By the time I decided to stop drinking, alcohol had been part of my life for as long as I could remember. It was my constant companion, my way of numbing pain I didn’t know how to face. Letting it go felt impossible—but that decision changed everything.

My name is Eric, and I am a U.S. Army veteran who served in the Persian Gulf War from 1987 to 1993. Long before I put on a uniform, I had already learned to use drugs and alcohol to cope with life’s traumas. Growing up in the South, men didn’t talk about feelings. We carried the weight of stress, pain, and racism in silence. Drinking wasn’t just common—it was expected.

When I came home from the military, my alcohol use continued and soon was joined by pain medication and cocaine. I told myself it was normal—after all, a lot of people I knew lived the same way. But reality hit hard when I lost a job I had held for 11 years because of my substance use. My life had become unmanageable, ruled entirely by where and when I could drink or use.

I entered inpatient treatment at Perry Point to address my addiction, but therapy revealed something deeper. I had been carrying grief since losing my mother at just four years old. I had endured sexual trauma as a child. Those wounds ran deep, and alcohol had been my way of avoiding them for decades.

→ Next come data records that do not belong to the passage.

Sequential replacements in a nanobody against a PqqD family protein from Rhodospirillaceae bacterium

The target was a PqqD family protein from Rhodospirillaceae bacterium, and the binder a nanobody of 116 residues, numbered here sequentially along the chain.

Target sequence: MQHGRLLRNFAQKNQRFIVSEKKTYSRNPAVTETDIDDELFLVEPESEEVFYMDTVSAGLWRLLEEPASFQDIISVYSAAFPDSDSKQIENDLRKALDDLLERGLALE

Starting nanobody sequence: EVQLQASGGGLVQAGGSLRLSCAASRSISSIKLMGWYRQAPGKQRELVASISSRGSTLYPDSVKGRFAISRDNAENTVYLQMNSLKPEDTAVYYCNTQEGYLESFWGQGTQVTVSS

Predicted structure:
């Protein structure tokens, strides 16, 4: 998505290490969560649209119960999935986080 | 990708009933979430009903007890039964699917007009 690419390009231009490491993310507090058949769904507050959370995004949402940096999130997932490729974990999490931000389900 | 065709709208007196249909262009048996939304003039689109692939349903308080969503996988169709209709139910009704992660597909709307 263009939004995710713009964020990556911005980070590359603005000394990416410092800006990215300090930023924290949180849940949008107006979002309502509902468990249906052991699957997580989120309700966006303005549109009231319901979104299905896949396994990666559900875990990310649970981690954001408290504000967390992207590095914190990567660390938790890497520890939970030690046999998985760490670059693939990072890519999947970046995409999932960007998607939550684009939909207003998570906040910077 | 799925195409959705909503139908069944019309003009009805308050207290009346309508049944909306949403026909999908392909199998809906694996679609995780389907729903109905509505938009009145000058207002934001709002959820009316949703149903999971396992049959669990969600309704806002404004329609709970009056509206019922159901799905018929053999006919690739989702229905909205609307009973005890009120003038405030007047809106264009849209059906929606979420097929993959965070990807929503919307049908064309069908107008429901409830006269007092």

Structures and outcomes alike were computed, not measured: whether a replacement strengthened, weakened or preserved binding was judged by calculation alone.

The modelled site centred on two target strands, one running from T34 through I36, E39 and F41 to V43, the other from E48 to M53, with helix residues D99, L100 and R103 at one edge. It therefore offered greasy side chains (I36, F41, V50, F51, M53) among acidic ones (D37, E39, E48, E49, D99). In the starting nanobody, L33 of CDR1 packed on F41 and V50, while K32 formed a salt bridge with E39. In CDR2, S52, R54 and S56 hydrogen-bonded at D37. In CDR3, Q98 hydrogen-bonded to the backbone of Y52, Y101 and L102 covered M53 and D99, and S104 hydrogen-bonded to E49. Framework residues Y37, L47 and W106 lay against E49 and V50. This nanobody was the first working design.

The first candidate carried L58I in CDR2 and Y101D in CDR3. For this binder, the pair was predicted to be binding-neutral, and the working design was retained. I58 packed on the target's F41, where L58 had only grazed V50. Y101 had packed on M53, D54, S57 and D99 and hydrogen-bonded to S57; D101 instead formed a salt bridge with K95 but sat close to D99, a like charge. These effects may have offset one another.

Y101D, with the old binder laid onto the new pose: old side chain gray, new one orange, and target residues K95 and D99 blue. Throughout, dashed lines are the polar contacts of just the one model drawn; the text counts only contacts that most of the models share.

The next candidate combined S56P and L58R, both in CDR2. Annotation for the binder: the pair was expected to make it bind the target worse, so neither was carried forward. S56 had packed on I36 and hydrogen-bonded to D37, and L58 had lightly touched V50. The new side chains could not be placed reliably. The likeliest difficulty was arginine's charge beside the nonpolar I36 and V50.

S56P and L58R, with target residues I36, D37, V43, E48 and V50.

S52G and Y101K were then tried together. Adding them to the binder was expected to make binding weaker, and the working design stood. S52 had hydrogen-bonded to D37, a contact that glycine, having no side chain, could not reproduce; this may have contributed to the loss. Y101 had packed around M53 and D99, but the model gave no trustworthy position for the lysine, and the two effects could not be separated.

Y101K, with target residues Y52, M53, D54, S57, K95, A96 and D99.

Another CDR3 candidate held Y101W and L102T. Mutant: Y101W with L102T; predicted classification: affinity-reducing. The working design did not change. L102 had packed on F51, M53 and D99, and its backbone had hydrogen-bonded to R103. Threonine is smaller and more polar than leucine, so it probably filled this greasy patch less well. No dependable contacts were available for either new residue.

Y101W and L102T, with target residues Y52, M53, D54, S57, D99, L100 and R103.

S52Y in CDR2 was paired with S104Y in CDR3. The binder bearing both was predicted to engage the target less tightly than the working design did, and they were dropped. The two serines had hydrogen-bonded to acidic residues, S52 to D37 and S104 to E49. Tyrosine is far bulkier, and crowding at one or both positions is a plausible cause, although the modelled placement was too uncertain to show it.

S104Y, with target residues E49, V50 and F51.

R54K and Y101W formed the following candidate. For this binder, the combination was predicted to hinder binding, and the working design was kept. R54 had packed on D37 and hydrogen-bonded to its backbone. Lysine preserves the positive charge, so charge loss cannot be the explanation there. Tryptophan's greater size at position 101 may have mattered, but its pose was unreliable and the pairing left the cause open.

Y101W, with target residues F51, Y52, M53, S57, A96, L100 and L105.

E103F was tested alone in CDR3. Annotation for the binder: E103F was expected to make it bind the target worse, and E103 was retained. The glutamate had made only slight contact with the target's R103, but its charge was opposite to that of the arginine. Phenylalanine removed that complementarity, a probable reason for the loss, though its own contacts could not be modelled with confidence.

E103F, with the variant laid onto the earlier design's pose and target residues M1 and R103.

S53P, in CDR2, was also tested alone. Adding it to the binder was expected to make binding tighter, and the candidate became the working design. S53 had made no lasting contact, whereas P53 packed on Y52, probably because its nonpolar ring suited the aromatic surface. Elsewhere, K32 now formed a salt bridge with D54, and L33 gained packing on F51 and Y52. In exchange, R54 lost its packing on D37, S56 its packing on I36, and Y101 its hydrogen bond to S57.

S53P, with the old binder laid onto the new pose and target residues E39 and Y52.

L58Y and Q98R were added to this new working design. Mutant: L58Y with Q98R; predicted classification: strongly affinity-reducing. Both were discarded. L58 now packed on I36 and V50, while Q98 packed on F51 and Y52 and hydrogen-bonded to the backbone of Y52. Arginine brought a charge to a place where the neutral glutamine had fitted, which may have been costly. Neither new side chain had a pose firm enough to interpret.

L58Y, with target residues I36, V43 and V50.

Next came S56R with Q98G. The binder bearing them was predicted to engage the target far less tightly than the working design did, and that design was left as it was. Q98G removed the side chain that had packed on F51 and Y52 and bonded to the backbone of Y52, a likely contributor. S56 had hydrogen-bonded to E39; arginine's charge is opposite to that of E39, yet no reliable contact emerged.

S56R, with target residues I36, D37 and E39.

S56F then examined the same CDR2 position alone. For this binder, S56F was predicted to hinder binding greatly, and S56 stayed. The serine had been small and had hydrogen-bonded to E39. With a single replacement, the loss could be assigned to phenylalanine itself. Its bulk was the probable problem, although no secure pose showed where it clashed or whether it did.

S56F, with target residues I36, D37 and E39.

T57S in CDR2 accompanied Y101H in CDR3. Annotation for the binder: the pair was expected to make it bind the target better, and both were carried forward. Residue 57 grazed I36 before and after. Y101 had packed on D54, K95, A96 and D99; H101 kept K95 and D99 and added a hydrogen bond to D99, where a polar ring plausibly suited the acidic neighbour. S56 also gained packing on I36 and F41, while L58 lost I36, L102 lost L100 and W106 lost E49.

Over the years, I had been able to quit drugs and pain pills, but alcohol was the chain I couldn’t break. Walking away from it felt like losing part of myself. Still, I knew it was the only way forward.

In 2016, I made the choice—and I haven’t looked back. Since then, I have been free from all substances. I rarely take pain medication, and I’ve found a deeper fulfillment in helping others than I ever experienced in using.

Today, I work at Voices of Hope, a nonprofit recovery organization serving Harford and Cecil Counties. My role gives me purpose and allows me to share my story so others know recovery is possible. I’m active in Alcoholics Anonymous, and my home group, Joppa 12, meets every Wednesday at 7 p.m. in Edgewood, MD.

I have a sponsor, and I guide others through the steps, just as someone once did for me.

This is my journey—from pain and addiction to freedom and purpose. If you’re struggling, know this: you are not alone and change is possible.